*** Opening DATA SHOWN ***

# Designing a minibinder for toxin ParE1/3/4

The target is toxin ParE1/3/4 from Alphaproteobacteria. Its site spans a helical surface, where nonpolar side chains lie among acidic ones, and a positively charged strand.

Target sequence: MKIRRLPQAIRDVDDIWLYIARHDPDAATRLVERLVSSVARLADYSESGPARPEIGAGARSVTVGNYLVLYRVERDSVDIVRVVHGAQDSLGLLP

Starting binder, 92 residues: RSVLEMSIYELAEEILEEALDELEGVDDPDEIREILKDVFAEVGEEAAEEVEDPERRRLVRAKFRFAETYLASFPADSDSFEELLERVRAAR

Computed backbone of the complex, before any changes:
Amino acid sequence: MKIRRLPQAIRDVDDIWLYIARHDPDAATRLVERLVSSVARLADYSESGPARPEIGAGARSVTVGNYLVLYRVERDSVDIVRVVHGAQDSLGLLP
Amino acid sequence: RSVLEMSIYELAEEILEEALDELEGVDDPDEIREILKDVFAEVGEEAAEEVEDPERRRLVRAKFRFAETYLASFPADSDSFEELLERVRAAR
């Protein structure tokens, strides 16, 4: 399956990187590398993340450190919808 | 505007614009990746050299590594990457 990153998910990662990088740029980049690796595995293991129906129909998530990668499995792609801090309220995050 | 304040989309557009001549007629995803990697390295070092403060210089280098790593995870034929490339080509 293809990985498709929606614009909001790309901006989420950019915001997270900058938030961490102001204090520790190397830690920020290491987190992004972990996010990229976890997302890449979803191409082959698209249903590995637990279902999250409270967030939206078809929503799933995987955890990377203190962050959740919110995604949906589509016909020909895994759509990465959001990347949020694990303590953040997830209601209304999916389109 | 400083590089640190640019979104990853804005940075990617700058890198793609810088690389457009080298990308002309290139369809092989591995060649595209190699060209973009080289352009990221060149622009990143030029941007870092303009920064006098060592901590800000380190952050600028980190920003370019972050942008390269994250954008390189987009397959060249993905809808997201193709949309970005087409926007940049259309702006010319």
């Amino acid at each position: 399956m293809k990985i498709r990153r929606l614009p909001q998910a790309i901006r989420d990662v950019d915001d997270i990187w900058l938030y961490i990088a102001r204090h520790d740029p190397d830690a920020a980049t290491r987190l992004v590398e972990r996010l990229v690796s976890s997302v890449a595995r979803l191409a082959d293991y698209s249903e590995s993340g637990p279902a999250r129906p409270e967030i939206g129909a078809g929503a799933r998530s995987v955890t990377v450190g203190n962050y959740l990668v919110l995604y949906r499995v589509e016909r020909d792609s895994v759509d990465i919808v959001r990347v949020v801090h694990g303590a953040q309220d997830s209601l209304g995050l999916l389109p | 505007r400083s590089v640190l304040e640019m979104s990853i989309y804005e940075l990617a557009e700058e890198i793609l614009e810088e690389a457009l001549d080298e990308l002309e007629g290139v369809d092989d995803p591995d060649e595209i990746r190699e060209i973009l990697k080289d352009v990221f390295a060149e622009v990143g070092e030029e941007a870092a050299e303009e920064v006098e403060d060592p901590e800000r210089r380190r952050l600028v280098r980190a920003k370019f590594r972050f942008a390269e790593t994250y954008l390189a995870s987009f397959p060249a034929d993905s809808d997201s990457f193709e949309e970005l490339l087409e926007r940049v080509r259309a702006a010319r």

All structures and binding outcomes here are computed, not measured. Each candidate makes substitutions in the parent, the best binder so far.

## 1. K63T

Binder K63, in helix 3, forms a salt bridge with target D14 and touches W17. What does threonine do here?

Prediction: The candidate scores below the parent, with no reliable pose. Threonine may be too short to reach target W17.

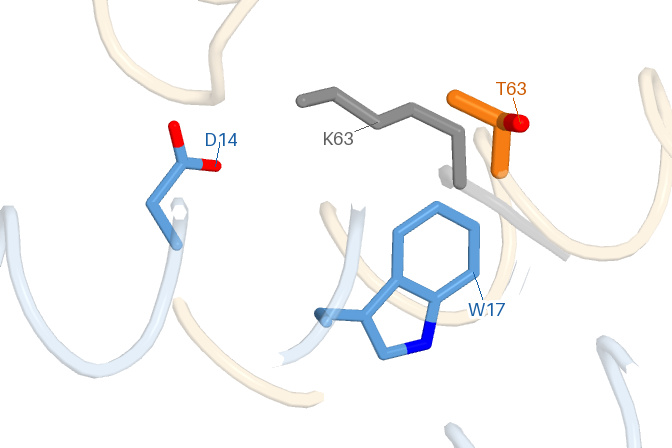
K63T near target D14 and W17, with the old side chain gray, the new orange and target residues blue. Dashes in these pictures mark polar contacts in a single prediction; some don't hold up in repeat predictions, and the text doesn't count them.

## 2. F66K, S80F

*** Closing DATA SHOWN ***

• [INSTRUCTIONS TO FOLLOW] Every line of the records above where the string "residues" is found should be copied.

• [REPLY TO THE TASK]
Starting binder, 92 residues: RSVLEMSIYELAEEILEEALDELEGVDDPDEIREILKDVFAEVGEEAAEEVEDPERRRLVRAKFRFAETYLASFPADSDSFEELLERVRAAR
K63T near target D14 and W17, with the old side chain gray, the new orange and target residues blue. Dashes in these pictures mark polar contacts in a single prediction; some don't hold up in repeat predictions, and the text doesn't count them.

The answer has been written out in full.